Fig. 4. Experimental and clinical evidence further supports that cSL load may play a functional role in cancer development.

(A) Box plots showing the cSL loads in control versus thioacetamide-S-oxide–treated samples in human primary hepatocytes (“liver”), renal tube epithelial cells (“kidney”), and cardiomyocytes (“heart”), using the data from (25). One-sided Wilcoxon rank-sum test P values are shown. (B) Box plots showing the cSL load changes after treatment by different classes of chemotherapy drugs in four cell types, using the CMAP data (26). Asterisk indicates that the cSL load change is estimated indirectly from the CMAP drug treatment gene expression signatures (Methods). Strongly mutagenic drugs (n = 6), including alkylating agents (green points) and DNA topoisomerase inhibitors (purple points), lead to a significantly larger cSL load decrease compared to weak or nonmutagenic drugs (n = 5), including taxanes (red points) and vinca alkaloids (blue points); P = 0.03 from a linear model controlling for cell type. HA1E is an immortalized kidney cell line; PHH, primary human hepatocyte; ASC, adipose-derived stem cell; SKB, human skeletal myoblast. (C) Box plots showing the cSL load in samples of different stages of premalignant lesions in the lung (including normal tissue and lung squamous cell carcinoma) (28). The cSL load shows an overall decreasing trend from normal to different pre-cancer stages to cancer (one-sided Wilcoxon rank sum test of normal versus cancer P = 4.47 × 10⁻⁵; ordinal logistic regression has negative coefficient −28.7, P = 5.89 × 10⁻⁷).

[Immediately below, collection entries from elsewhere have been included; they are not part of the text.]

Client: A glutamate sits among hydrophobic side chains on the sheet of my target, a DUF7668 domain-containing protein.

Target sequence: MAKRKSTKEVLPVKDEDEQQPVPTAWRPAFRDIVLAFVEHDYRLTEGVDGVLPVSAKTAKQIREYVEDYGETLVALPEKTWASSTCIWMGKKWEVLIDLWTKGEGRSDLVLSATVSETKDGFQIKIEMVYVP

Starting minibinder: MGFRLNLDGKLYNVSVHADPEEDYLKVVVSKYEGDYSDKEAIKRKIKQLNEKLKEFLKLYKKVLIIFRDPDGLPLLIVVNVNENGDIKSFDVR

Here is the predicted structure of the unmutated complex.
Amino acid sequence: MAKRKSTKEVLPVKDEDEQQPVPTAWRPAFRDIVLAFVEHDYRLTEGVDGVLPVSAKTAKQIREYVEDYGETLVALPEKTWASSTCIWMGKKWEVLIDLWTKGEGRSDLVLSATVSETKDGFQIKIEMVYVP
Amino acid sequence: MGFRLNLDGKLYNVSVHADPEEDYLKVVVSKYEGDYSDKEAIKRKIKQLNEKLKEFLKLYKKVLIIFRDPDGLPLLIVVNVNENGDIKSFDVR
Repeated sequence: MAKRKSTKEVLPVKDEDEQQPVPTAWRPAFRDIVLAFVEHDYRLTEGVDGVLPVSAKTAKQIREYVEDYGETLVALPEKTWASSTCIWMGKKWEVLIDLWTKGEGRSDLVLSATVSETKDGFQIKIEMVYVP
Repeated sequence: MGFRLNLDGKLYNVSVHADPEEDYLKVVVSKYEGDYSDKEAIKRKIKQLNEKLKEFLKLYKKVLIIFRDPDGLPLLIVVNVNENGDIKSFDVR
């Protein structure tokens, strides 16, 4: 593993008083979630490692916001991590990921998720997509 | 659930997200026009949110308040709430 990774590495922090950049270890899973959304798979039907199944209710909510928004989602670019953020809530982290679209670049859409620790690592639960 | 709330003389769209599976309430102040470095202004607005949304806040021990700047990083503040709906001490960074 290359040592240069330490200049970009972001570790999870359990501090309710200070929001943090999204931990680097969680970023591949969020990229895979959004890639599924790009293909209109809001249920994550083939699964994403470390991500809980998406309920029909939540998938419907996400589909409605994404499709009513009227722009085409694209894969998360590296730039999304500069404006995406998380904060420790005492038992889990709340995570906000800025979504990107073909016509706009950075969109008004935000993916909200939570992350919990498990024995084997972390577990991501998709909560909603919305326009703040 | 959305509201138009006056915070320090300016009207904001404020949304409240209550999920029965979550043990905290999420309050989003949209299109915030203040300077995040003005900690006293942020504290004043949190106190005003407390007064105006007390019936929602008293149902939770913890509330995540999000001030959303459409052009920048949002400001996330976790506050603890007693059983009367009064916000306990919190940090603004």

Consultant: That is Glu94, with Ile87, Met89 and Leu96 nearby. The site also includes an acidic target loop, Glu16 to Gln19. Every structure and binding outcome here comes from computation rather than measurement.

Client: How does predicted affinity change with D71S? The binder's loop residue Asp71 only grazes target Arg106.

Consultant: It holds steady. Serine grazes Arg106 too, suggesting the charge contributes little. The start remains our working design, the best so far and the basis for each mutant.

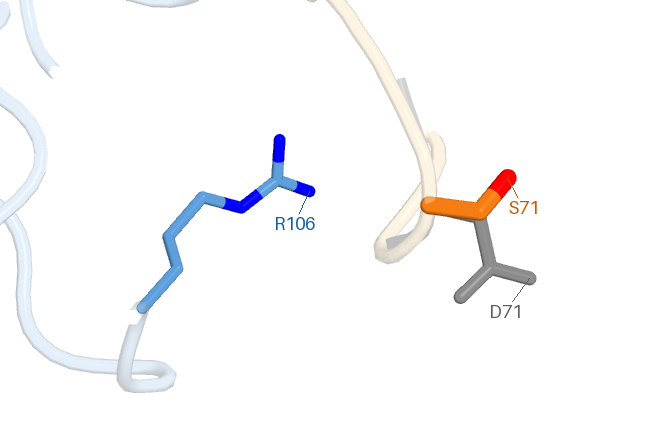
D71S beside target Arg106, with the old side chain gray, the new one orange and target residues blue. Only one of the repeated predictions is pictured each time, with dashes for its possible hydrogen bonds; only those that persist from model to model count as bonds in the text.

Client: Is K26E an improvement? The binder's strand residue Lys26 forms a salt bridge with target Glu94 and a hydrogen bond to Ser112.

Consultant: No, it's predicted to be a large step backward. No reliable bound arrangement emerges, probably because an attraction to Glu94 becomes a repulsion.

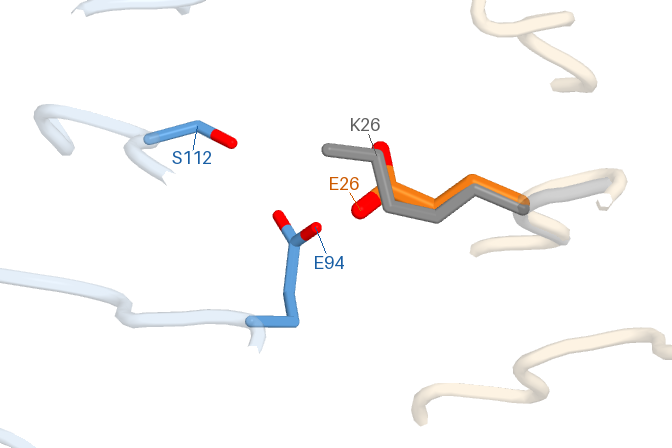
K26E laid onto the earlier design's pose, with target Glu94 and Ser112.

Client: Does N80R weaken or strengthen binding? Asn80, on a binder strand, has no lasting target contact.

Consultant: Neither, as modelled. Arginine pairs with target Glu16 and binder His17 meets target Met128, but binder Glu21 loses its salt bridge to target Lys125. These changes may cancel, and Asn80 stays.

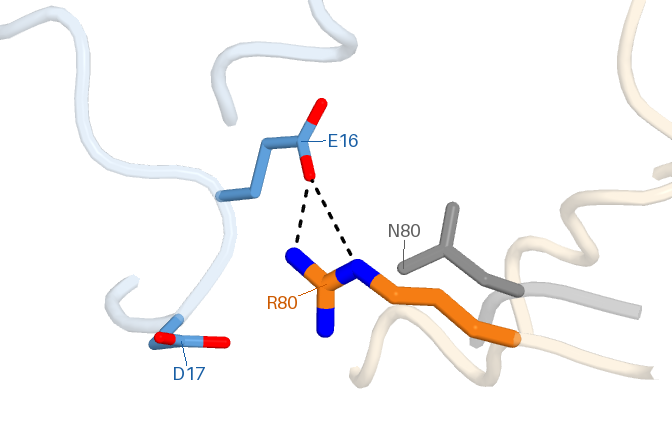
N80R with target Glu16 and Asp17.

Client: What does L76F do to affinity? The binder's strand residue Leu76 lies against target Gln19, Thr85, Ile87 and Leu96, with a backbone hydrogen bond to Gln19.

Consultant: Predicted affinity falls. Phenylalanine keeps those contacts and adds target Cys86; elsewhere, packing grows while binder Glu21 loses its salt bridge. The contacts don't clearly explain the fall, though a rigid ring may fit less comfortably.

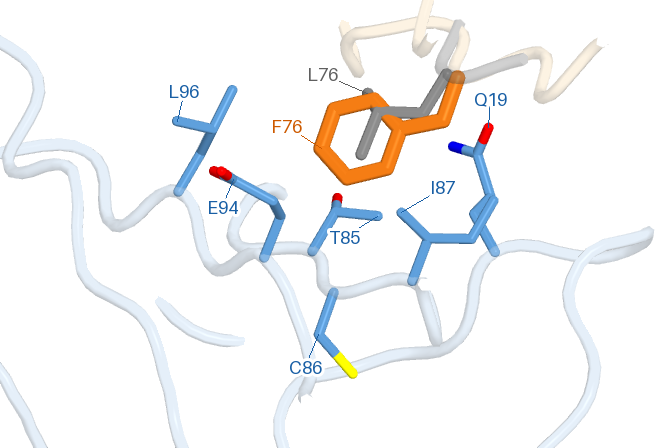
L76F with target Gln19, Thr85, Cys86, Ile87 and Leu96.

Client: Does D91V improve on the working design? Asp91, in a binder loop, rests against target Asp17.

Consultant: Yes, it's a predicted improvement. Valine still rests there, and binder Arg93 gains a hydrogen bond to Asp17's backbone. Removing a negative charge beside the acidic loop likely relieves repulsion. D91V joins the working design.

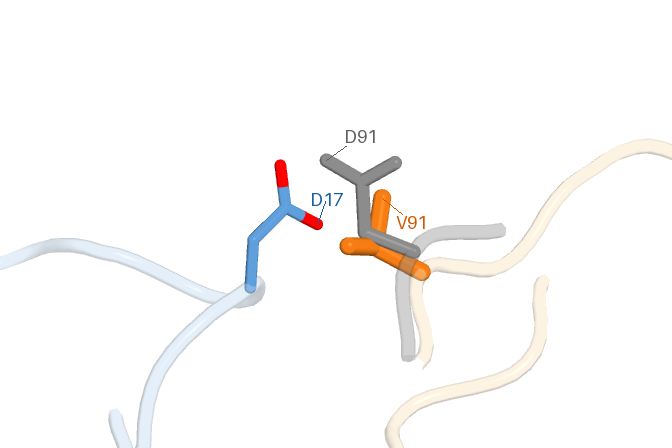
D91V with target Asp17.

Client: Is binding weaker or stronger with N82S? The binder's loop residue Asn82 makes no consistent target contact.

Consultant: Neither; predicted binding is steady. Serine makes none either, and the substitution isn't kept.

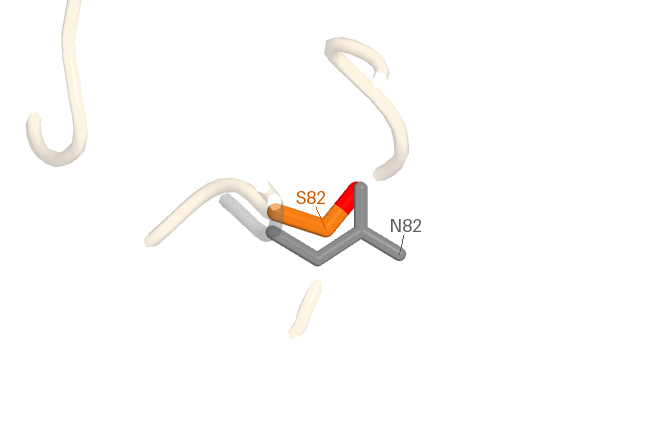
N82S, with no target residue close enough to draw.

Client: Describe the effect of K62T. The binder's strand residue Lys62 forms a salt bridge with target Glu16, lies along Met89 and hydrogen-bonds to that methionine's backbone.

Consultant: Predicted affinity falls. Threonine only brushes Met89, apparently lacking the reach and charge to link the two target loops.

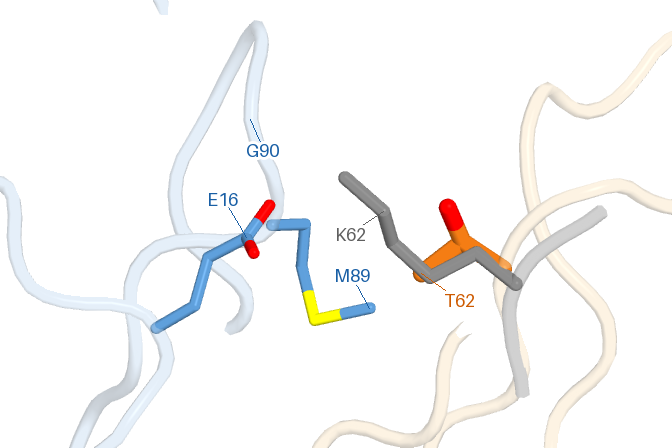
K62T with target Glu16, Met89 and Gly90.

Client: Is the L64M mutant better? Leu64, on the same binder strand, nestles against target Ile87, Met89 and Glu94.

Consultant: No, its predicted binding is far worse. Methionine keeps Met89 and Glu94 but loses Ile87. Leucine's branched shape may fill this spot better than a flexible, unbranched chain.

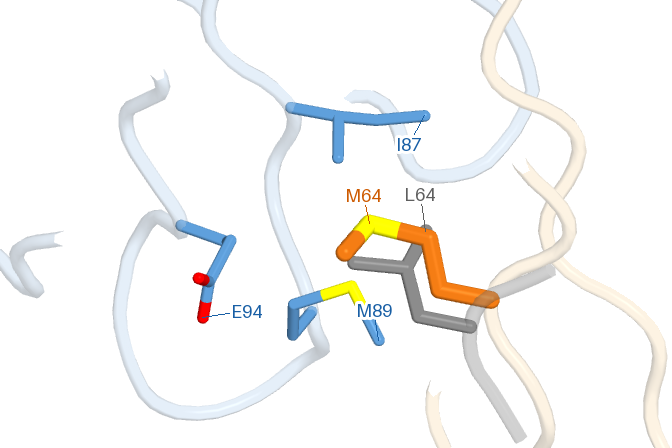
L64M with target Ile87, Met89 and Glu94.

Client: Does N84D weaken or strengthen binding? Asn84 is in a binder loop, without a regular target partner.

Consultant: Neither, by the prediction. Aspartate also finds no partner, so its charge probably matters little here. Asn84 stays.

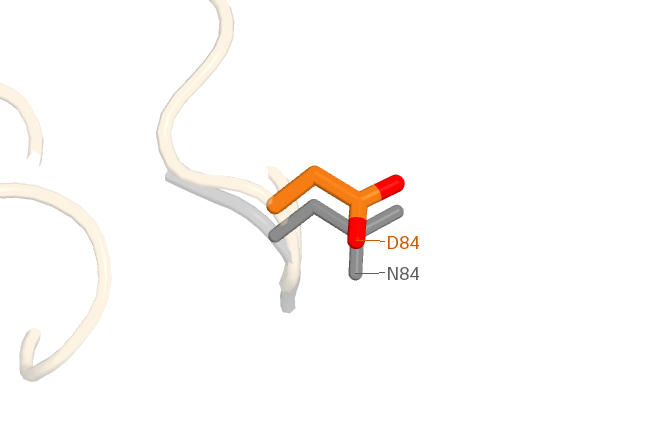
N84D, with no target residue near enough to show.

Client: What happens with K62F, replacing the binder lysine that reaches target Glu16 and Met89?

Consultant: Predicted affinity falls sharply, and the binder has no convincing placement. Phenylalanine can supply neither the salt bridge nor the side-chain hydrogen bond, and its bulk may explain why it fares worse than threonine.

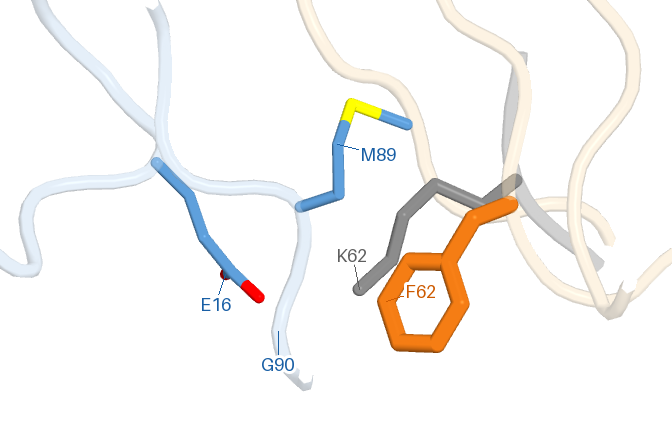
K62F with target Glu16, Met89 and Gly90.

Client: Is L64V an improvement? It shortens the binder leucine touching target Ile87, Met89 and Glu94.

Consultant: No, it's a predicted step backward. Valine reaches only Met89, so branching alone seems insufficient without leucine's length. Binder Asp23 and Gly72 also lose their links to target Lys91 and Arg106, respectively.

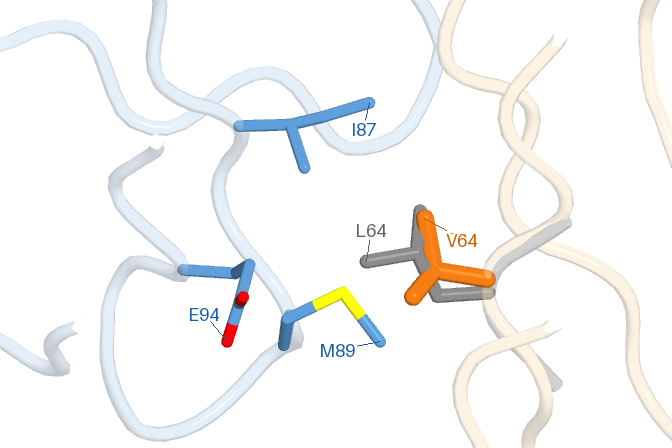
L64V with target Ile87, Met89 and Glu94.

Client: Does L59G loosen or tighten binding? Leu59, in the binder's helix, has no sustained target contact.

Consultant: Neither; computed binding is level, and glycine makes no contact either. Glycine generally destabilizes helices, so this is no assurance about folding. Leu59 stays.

Fig. 5. The expression levels of the cSL partner genes of TSGs can explain their tissue specificity.

(A) For each tissue-specific TSG gene G_i, the expression levels of its cSL partner genes in the tissue type(s) where gene G_i is a TSG were compared to those where gene G_i is not an established TSG, using GTEx normal tissue expression data. The volcano plot summarizes the result of comparison with linear models. Positive linear model coefficients (x axis) mean that the expression levels of the cSL partner genes are, on average, higher in the tissue(s) where gene G_i is a TSG. Many cases have near-zero P values and are represented by points (half-dots) on the top border line of the plot. Overall, there is a dominant effect of the cSL partner genes of TSGs having higher expression levels in the tissues where the TSGs are known drivers (binomial test P = 0.023). All TSGs with FDR < 0.05 that also passed the random control tests are labeled. (B) Examples of two well-known TSGs, FAS and BRCA1, are given. The heatmaps display the normalized expression levels of their cSL partner genes (rows) in tissues of where these two genes are known to be TSGs [according to the annotation from the COSMIC database (11)] and in tissues where they are not established TSGs (columns), respectively. High and low expressions are represented by red and blue, respectively. For clarity, one typical tissue type where the TSG is a known driver (e.g., testis for FAS) and three other tissue types where the TSG is not an established driver (and the least frequently mutated) are shown.